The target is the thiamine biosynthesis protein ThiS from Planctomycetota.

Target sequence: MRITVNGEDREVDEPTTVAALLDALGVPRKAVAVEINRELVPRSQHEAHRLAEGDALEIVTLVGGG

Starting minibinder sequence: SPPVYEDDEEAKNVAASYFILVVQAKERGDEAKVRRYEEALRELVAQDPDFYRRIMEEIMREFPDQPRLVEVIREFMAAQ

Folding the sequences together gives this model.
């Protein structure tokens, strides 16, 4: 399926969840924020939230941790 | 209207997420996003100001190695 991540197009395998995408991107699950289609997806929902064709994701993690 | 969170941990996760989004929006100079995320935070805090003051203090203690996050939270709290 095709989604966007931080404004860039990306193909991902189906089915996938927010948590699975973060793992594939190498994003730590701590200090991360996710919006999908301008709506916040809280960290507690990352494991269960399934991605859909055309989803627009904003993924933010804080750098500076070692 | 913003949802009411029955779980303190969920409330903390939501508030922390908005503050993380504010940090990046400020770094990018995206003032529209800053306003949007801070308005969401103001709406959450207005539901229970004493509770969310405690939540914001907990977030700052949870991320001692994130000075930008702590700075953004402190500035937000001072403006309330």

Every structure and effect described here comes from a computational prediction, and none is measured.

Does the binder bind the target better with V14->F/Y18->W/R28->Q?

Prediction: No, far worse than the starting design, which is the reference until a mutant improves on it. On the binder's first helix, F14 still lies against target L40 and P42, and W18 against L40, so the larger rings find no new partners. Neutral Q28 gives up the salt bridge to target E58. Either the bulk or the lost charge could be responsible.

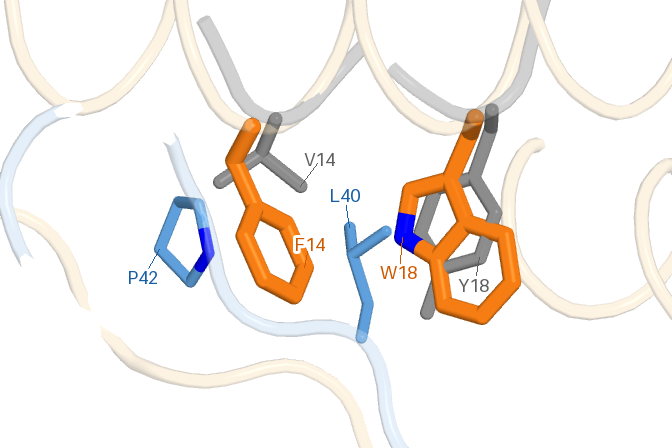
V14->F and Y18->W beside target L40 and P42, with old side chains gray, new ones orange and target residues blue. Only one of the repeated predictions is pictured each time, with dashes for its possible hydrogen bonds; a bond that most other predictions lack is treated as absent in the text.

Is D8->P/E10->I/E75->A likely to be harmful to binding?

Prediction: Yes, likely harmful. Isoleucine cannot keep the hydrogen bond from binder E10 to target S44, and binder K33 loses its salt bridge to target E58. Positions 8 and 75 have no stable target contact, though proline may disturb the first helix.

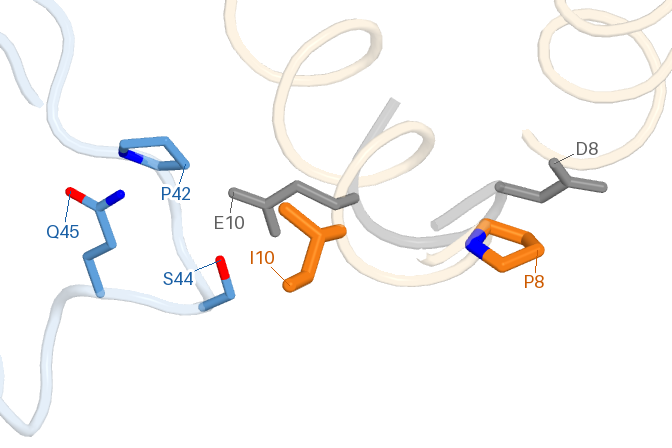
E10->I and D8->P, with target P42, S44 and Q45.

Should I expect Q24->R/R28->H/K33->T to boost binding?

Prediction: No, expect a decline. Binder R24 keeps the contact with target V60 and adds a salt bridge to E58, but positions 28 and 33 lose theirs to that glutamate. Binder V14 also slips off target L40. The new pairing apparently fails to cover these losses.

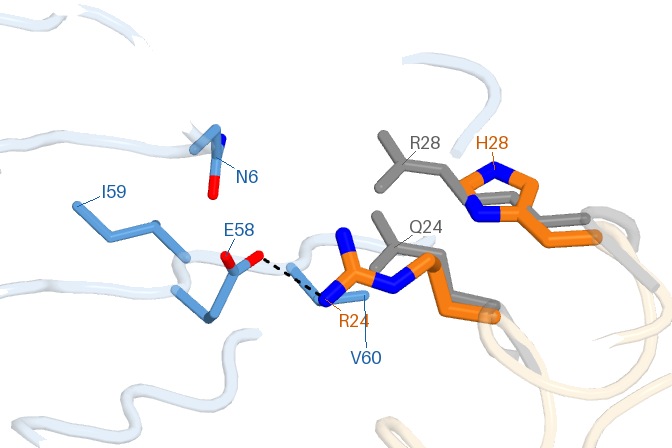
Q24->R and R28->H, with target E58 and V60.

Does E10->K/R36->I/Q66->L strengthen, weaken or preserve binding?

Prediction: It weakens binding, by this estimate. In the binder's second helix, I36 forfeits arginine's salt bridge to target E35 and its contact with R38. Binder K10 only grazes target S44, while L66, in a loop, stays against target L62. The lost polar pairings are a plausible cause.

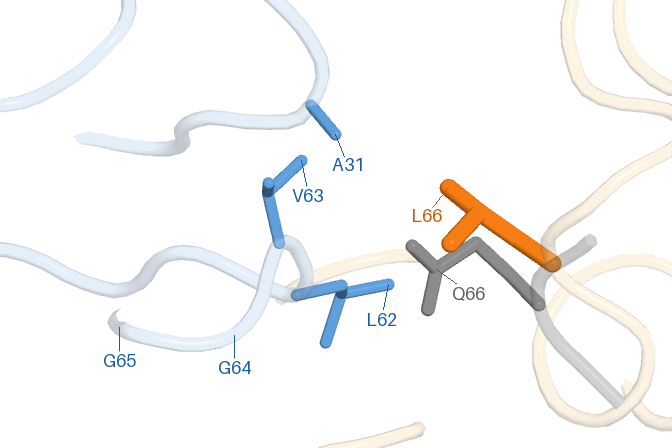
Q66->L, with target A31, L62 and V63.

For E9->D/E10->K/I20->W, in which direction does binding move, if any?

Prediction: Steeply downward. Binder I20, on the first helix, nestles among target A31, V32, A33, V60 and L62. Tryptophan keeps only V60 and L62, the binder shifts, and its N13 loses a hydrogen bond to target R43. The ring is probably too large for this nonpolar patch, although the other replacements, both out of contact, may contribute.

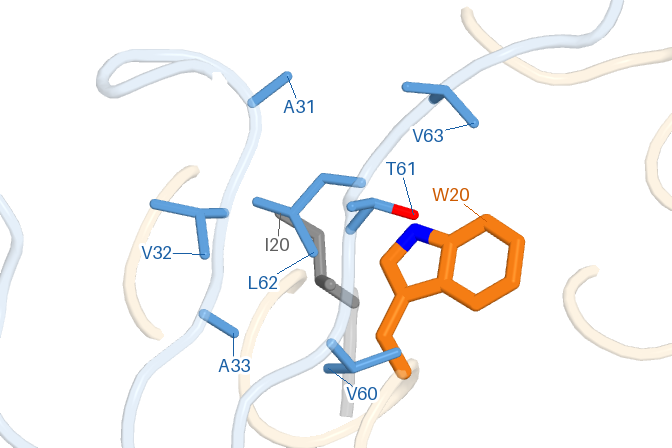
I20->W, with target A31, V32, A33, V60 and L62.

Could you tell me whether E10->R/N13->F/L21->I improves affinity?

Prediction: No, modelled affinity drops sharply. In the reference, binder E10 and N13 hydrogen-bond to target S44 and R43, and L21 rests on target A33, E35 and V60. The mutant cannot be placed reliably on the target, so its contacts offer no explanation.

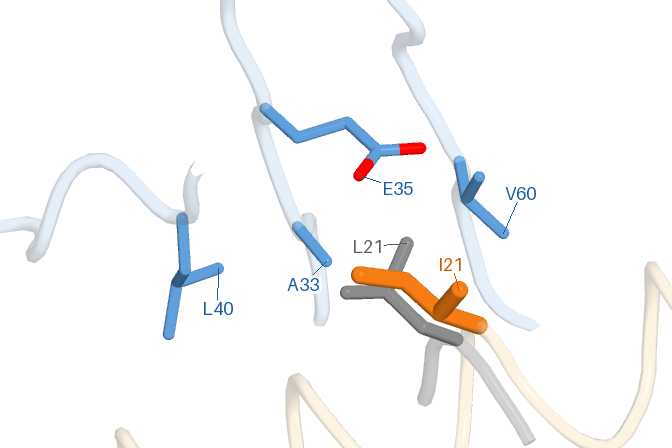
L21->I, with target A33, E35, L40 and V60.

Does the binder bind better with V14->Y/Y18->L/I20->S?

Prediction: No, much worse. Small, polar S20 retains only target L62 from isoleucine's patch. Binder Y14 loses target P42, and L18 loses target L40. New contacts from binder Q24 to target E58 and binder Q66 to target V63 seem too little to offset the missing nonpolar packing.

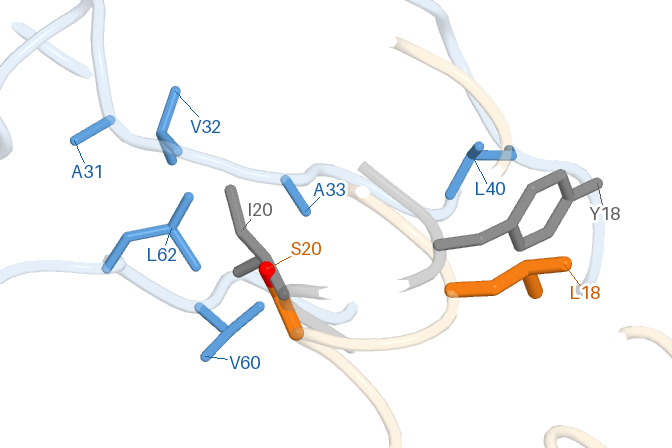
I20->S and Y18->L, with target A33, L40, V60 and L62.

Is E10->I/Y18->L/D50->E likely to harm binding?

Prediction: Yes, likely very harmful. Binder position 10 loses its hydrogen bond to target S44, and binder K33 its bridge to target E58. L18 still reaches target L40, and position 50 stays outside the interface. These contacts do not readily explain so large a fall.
***
> _Brief_
Copy out all the data exactly. No images belong in the copy.

> _Answer to this problem_
The target is the thiamine biosynthesis protein ThiS from Planctomycetota.

Target sequence: MRITVNGEDREVDEPTTVAALLDALGVPRKAVAVEINRELVPRSQHEAHRLAEGDALEIVTLVGGG

Starting minibinder sequence: SPPVYEDDEEAKNVAASYFILVVQAKERGDEAKVRRYEEALRELVAQDPDFYRRIMEEIMREFPDQPRLVEVIREFMAAQ

Folding the sequences together gives this model.
């Protein structure tokens, strides 16, 4: 399926969840924020939230941790 | 209207997420996003100001190695 991540197009395998995408991107699950289609997806929902064709994701993690 | 969170941990996760989004929006100079995320935070805090003051203090203690996050939270709290 095709989604966007931080404004860039990306193909991902189906089915996938927010948590699975973060793992594939190498994003730590701590200090991360996710919006999908301008709506916040809280960290507690990352494991269960399934991605859909055309989803627009904003993924933010804080750098500076070692 | 913003949802009411029955779980303190969920409330903390939501508030922390908005503050993380504010940090990046400020770094990018995206003032529209800053306003949007801070308005969401103001709406959450207005539901229970004493509770969310405690939540914001907990977030700052949870991320001692994130000075930008702590700075953004402190500035937000001072403006309330």

Every structure and effect described here comes from a computational prediction, and none is measured.

Does the binder bind the target better with V14->F/Y18->W/R28->Q?

Prediction: No, far worse than the starting design, which is the reference until a mutant improves on it. On the binder's first helix, F14 still lies against target L40 and P42, and W18 against L40, so the larger rings find no new partners. Neutral Q28 gives up the salt bridge to target E58. Either the bulk or the lost charge could be responsible.

V14->F and Y18->W beside target L40 and P42, with old side chains gray, new ones orange and target residues blue. Only one of the repeated predictions is pictured each time, with dashes for its possible hydrogen bonds; a bond that most other predictions lack is treated as absent in the text.

Is D8->P/E10->I/E75->A likely to be harmful to binding?

Prediction: Yes, likely harmful. Isoleucine cannot keep the hydrogen bond from binder E10 to target S44, and binder K33 loses its salt bridge to target E58. Positions 8 and 75 have no stable target contact, though proline may disturb the first helix.

E10->I and D8->P, with target P42, S44 and Q45.

Should I expect Q24->R/R28->H/K33->T to boost binding?

Prediction: No, expect a decline. Binder R24 keeps the contact with target V60 and adds a salt bridge to E58, but positions 28 and 33 lose theirs to that glutamate. Binder V14 also slips off target L40. The new pairing apparently fails to cover these losses.

Q24->R and R28->H, with target E58 and V60.

Does E10->K/R36->I/Q66->L strengthen, weaken or preserve binding?

Prediction: It weakens binding, by this estimate. In the binder's second helix, I36 forfeits arginine's salt bridge to target E35 and its contact with R38. Binder K10 only grazes target S44, while L66, in a loop, stays against target L62. The lost polar pairings are a plausible cause.

Q66->L, with target A31, L62 and V63.

For E9->D/E10->K/I20->W, in which direction does binding move, if any?

Prediction: Steeply downward. Binder I20, on the first helix, nestles among target A31, V32, A33, V60 and L62. Tryptophan keeps only V60 and L62, the binder shifts, and its N13 loses a hydrogen bond to target R43. The ring is probably too large for this nonpolar patch, although the other replacements, both out of contact, may contribute.

I20->W, with target A31, V32, A33, V60 and L62.

Could you tell me whether E10->R/N13->F/L21->I improves affinity?

Prediction: No, modelled affinity drops sharply. In the reference, binder E10 and N13 hydrogen-bond to target S44 and R43, and L21 rests on target A33, E35 and V60. The mutant cannot be placed reliably on the target, so its contacts offer no explanation.

L21->I, with target A33, E35, L40 and V60.

Does the binder bind better with V14->Y/Y18->L/I20->S?

Prediction: No, much worse. Small, polar S20 retains only target L62 from isoleucine's patch. Binder Y14 loses target P42, and L18 loses target L40. New contacts from binder Q24 to target E58 and binder Q66 to target V63 seem too little to offset the missing nonpolar packing.

I20->S and Y18->L, with target A33, L40, V60 and L62.

Is E10->I/Y18->L/D50->E likely to harm binding?

Prediction: Yes, likely very harmful. Binder position 10 loses its hydrogen bond to target S44, and binder K33 its bridge to target E58. L18 still reaches target L40, and position 50 stays outside the interface. These contacts do not readily explain so large a fall.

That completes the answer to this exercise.